With NoSQL though, something relatively simple like renaming a property/field requires the developer to be aware that this could break the application for existing records and that they need to either:
- Apply a migration script to update existing records, or
- Create a new version of the data model in the application and write code to map the old version to the new version for historical records
If devs aren’t aware of this then it’s a recipe for trouble. Having a schema with defined rules gives a less experienced team guard important guardrails that aren’t there with a schemaless database.
Container allocation
Unlike with SQL, where every business entity gets it’s own table and no further thought is required, NoSQL, or CosmosDB specifically, requires a bit of thought and forward planning when it comes to containers and partitioning. You could just create a container for every entity like you would a table in SQL but this would mean having to manage throughput requirements separately for each one. This could both cost big $$ and make it hard to manage performance.
Alternatively, you could dump all documents in a single container and partition them by their type.
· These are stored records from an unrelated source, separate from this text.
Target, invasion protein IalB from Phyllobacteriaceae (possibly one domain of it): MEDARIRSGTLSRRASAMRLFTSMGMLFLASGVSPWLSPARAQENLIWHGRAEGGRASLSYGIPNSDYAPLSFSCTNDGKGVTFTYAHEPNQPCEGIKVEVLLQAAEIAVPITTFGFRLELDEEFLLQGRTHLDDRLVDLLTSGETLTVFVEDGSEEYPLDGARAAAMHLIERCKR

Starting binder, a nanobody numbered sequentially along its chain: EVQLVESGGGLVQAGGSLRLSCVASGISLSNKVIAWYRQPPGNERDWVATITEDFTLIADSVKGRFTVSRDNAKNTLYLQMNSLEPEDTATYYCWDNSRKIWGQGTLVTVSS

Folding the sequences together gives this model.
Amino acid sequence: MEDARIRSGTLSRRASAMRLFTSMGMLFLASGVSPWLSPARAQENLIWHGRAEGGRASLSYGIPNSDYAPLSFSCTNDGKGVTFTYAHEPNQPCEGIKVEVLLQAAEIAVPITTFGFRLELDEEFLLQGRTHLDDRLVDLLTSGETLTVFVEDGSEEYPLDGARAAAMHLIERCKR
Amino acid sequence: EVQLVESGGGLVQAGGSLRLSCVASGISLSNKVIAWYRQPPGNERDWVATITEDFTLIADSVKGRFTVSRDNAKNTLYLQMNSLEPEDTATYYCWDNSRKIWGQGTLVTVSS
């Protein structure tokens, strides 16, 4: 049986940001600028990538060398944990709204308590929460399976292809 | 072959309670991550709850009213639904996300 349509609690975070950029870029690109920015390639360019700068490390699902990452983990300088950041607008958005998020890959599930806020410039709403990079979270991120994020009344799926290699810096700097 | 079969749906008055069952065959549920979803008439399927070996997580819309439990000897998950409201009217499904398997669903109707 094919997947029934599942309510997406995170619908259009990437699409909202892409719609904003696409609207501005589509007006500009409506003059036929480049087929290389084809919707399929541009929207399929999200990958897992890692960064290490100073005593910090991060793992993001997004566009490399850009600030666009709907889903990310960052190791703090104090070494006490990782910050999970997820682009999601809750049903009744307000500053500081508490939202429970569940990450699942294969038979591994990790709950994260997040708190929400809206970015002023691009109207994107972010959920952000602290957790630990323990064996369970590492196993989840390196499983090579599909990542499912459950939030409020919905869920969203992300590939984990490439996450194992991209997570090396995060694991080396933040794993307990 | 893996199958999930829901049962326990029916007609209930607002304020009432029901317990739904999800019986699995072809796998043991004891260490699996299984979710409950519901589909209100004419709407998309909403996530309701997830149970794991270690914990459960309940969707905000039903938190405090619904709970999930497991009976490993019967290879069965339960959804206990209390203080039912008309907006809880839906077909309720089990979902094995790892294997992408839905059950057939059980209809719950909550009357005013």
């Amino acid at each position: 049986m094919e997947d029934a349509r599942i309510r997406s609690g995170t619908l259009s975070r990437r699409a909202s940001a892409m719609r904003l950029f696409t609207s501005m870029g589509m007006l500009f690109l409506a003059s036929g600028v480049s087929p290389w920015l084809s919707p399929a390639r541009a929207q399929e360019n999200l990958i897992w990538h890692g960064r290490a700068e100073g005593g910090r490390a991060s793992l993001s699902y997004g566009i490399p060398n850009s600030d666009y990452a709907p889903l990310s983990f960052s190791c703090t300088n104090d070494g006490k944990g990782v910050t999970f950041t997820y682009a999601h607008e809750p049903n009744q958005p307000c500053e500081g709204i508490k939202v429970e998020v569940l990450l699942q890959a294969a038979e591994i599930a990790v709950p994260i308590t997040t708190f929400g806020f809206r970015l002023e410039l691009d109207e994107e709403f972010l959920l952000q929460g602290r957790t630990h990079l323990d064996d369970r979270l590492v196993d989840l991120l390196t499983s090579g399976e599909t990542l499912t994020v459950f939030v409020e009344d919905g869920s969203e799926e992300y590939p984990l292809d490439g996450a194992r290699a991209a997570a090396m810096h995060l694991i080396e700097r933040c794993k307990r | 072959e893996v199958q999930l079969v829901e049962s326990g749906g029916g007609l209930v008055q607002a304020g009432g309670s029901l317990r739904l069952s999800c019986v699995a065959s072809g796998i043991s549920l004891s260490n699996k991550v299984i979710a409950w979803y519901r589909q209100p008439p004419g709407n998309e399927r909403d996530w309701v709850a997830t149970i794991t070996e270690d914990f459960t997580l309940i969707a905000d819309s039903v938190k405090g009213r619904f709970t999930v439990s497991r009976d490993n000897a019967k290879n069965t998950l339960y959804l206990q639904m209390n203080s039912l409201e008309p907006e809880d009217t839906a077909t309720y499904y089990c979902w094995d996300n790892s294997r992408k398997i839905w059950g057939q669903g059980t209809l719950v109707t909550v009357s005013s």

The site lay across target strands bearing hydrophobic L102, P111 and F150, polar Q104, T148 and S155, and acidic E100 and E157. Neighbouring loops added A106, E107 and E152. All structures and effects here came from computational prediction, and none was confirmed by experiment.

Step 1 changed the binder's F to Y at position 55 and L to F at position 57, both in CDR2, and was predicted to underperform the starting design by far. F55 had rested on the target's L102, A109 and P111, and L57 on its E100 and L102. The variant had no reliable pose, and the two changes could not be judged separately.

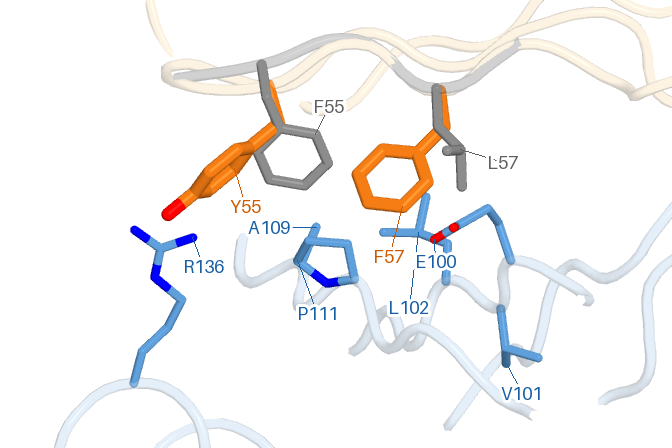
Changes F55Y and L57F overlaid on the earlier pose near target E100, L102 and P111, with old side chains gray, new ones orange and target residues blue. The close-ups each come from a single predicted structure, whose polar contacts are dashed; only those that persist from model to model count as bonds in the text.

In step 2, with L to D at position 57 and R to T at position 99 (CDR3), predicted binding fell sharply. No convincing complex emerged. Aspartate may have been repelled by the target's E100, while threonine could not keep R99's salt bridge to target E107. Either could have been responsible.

While this might simplify container management it could result in issues like hot parititions, which affect performance and/or cost. It might rule out things like transactions, which require documents to be in the same container. Add to this the fact its difficult to change containers and partition keys once data is written to them and it quickly becomes a headache. There are of course reasons why these features exist, namely to manage DBs at large scale, but if you don’t have those kind of problems why give yourself the headache.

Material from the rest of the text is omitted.